I do agree this is mountain out of molehill material.
I am sure the fortunate few whom do receive an "engineering sample" have developed the skills necessary to create the identifiers to problems that should be addressed to revisions necessary prior to production.
Going from 1366 pin to 1156...well and trying to get more energy saving features and trying to interface video with higher performance than 1366 is a challenge.
Last time I checked, pin count always risen in count with new architecture not the other way around, looks like another Intel dead end product line.
Little extreme, don't you think?
It's just absurd for anyone to assume this has any bearing on P67 durability.

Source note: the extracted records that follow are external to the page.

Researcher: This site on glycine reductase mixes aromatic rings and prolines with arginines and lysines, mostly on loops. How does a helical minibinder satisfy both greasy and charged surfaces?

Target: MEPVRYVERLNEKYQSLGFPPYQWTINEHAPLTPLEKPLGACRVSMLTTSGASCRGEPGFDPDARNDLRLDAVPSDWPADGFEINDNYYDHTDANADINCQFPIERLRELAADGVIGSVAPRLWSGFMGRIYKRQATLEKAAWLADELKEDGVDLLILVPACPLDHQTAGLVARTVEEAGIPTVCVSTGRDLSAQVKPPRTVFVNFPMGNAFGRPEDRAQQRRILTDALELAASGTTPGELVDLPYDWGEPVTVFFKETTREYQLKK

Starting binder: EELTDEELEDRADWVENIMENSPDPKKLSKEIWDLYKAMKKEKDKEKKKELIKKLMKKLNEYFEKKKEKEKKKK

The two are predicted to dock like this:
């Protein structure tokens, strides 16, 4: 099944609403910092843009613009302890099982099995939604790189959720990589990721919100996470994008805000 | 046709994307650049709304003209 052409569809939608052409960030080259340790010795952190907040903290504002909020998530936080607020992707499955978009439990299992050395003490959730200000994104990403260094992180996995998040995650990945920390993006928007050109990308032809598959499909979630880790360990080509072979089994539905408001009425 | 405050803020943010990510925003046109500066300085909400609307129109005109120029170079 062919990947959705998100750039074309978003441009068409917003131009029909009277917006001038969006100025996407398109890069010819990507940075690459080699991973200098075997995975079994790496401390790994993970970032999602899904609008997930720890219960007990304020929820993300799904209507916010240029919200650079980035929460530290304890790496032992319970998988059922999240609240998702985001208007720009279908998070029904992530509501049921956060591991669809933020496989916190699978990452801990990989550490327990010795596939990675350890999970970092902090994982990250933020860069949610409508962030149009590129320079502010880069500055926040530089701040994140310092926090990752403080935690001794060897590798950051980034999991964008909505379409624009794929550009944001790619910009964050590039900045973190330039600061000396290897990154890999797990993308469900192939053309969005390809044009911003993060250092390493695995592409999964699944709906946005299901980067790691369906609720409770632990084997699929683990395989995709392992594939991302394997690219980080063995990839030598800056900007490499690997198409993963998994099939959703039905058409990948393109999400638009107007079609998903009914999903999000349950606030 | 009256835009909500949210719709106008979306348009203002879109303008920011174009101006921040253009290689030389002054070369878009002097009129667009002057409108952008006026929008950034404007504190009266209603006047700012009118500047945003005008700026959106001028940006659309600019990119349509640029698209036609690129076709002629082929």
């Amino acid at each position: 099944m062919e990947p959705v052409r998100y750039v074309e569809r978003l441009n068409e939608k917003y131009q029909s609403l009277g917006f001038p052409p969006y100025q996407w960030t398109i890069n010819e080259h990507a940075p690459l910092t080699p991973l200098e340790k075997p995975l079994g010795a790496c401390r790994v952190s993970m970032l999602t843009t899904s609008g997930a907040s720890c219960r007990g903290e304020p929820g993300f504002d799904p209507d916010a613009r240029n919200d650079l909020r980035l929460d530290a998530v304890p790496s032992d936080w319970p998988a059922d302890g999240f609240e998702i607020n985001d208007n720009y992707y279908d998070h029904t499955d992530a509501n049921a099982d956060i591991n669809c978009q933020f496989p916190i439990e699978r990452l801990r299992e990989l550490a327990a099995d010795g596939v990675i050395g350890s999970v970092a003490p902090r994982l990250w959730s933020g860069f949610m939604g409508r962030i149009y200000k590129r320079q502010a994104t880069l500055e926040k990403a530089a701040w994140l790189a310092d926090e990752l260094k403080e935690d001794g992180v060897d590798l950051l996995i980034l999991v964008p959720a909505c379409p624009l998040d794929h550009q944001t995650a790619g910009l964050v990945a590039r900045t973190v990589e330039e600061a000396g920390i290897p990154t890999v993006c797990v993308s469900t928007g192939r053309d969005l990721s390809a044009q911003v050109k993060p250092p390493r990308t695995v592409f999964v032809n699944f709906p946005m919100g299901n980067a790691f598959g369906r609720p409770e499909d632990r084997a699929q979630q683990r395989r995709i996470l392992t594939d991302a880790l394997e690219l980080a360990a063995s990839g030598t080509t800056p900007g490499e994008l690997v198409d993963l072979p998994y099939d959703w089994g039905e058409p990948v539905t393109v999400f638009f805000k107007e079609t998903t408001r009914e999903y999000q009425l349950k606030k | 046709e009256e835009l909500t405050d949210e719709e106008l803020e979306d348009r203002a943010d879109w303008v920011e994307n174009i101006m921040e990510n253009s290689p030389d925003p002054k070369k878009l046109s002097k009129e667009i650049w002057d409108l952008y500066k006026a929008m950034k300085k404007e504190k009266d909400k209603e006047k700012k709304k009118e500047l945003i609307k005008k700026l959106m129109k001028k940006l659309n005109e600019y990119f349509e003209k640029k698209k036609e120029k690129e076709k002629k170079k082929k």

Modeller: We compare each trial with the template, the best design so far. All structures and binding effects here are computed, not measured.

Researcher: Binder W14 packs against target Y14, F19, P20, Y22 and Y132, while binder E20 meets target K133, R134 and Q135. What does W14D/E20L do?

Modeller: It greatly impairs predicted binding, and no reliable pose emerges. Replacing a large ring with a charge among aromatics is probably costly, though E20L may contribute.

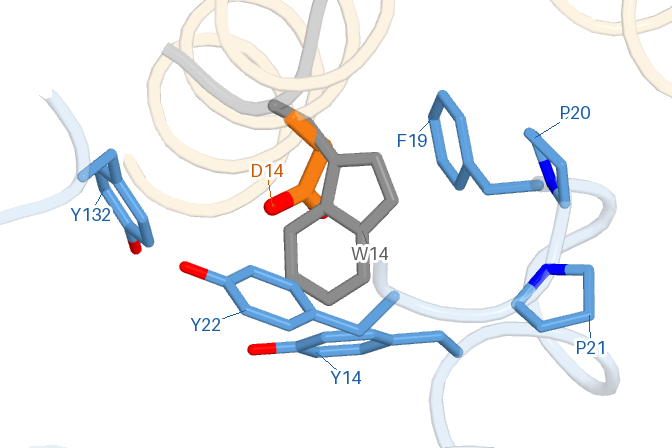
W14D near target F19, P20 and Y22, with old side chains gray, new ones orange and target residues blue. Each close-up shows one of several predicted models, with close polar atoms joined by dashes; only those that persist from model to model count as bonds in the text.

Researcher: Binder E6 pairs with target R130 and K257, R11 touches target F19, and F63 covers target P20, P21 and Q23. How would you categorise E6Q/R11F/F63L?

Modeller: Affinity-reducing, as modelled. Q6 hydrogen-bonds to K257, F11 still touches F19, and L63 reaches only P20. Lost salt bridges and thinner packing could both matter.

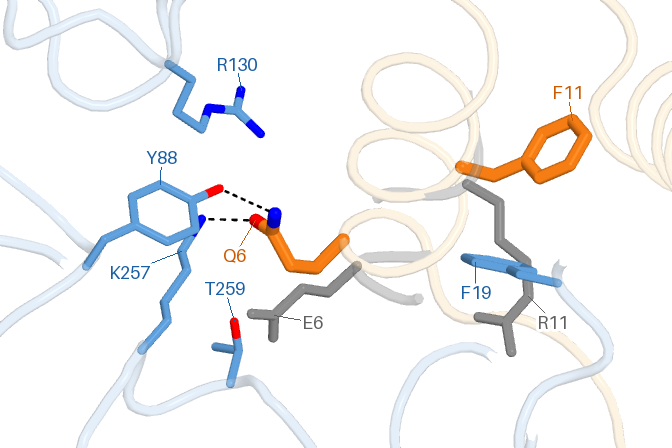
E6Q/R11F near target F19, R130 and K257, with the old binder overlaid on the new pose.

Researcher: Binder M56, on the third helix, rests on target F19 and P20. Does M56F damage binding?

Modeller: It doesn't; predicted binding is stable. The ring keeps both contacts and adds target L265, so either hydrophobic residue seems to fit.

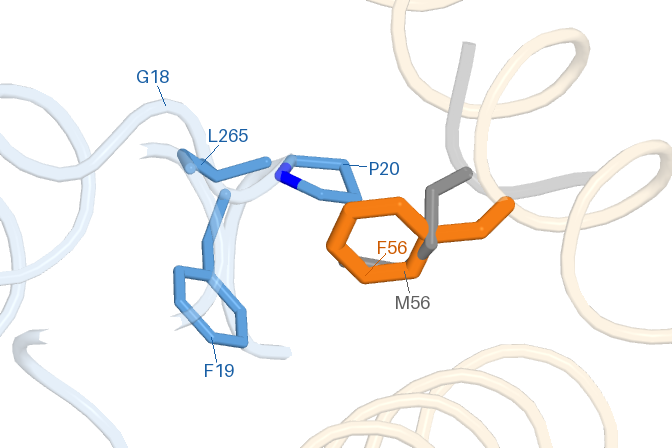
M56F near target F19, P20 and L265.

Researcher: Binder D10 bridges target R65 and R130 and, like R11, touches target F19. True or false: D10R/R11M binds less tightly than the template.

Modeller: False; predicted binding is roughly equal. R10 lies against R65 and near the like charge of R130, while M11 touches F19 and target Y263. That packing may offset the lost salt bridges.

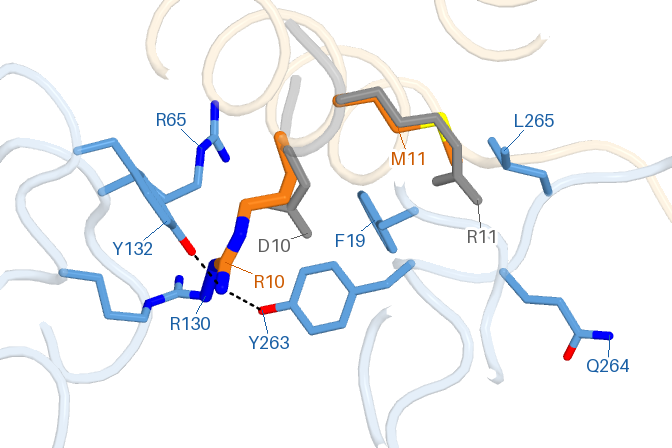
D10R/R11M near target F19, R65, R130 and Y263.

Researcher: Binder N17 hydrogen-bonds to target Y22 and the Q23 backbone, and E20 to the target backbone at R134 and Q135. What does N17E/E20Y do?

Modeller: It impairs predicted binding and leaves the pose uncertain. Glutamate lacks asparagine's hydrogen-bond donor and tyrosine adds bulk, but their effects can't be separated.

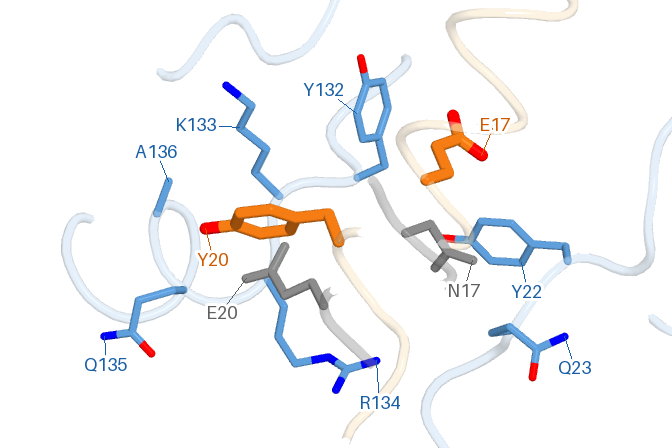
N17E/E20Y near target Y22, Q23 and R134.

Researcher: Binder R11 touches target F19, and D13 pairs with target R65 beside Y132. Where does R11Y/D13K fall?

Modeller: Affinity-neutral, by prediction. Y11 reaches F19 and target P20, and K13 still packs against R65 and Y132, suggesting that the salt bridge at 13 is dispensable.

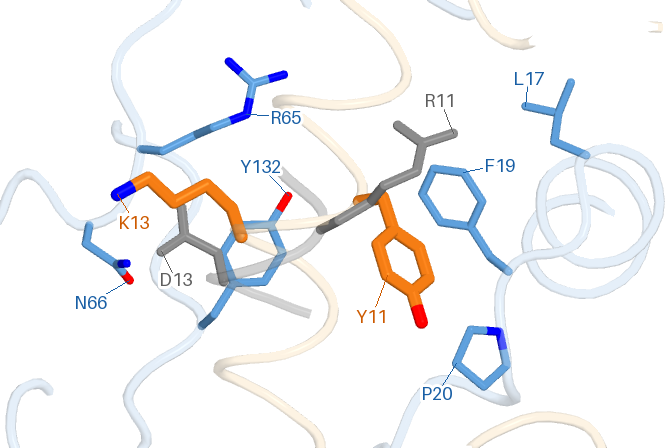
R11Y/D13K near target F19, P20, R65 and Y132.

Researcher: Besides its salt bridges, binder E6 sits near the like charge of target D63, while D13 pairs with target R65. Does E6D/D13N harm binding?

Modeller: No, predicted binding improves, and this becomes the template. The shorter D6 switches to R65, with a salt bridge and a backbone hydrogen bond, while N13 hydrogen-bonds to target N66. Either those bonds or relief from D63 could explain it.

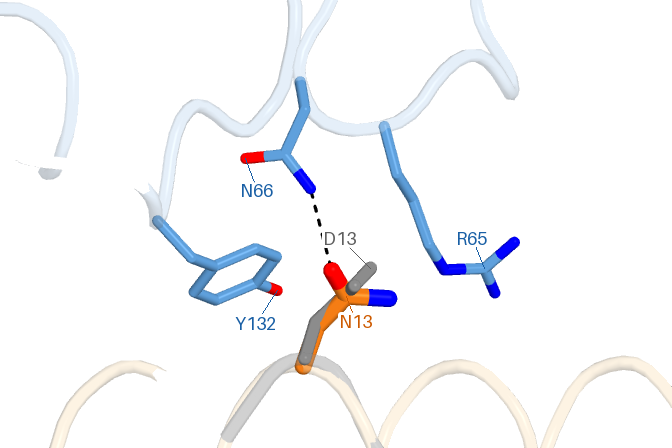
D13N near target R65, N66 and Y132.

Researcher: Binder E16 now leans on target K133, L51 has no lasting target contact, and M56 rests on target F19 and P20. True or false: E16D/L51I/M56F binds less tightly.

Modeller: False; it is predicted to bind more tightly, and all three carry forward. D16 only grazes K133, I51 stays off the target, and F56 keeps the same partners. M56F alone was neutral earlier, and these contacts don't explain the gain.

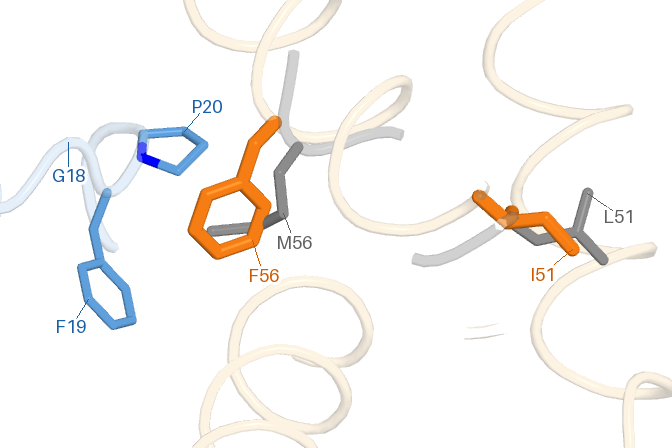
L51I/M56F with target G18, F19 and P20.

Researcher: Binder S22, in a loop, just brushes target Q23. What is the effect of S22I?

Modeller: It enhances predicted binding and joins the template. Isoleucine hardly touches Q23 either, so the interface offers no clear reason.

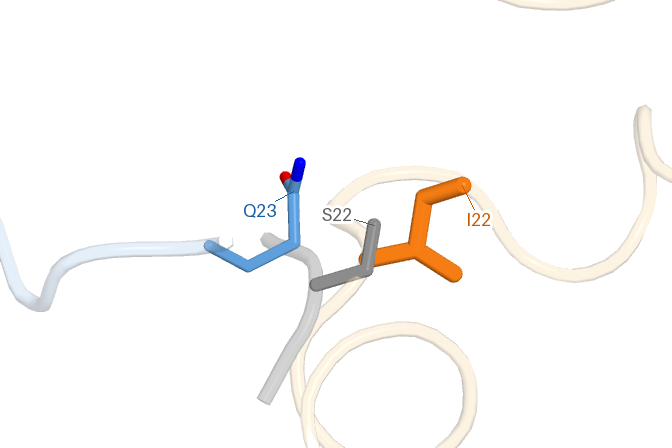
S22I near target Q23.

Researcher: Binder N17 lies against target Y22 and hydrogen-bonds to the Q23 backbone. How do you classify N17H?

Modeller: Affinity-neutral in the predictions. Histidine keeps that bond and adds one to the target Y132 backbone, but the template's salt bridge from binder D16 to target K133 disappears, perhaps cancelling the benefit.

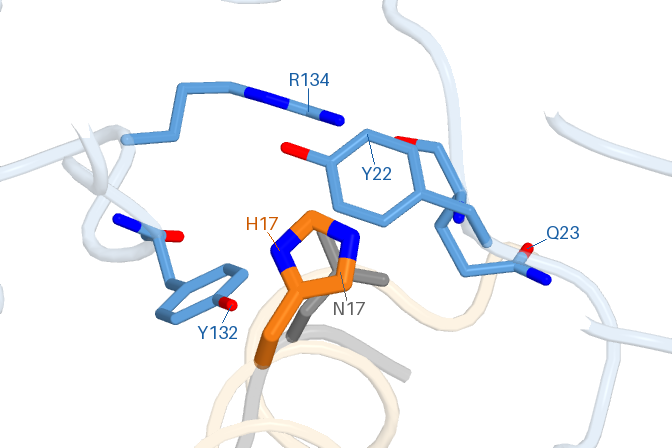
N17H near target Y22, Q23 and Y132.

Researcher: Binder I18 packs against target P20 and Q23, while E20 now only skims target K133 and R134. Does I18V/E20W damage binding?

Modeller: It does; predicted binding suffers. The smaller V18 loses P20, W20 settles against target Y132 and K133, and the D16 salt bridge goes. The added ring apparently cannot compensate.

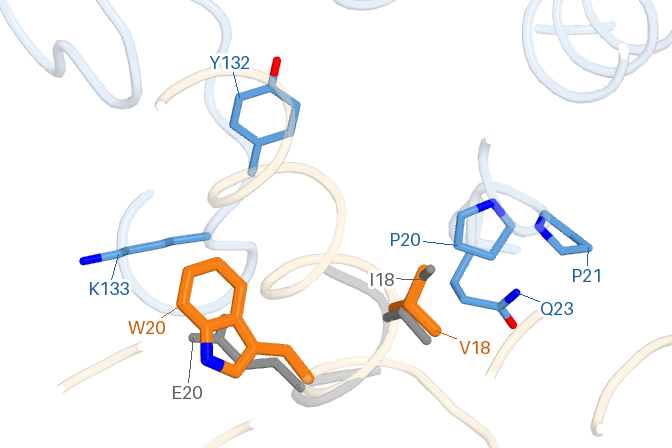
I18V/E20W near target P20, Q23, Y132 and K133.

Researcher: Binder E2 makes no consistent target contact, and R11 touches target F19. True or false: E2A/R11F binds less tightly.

How many years did socket seven and 775 last? 1366 didn't come out to long ago, now 1155/1156, soon to introduced 20xx pin?
Intel Dead End products lines based on more than a single board architecture, so disposable money minded end-users can upgrade continuously in the wash cycle. I'll try to stay on topic and go to the source, the lucky few whom have the skills to identify problems that need to be addressed prior to mainstream production. As it may appear that the Foxconn supplier may have had a new socket product interface error than may needed to looked into and revised for what ever reasoning dreamed necessary.
I do not see a fewer than 1155/1156 pin count in the next pin cycle and I also dought the majority of big business that still using reliable proven 775 hardware migrating to 1366 last year to 1156 this month only to repurchase next month to 1155 to anticipate for-site upon revamping to 20xx next year realizing the dead end architecture so to be abandoned?
PS: I'm fine with buying both a new board and cpu if it provides the advances I'm looking for. If I have the money for LGA2011, and it does what I want, I'll buy it. I'll not limit myself over some false sense of wrong doing on Intel's part. Nobody FORCES you to upgrade at all. I simply buy the best performing product for the money I am willing to spend.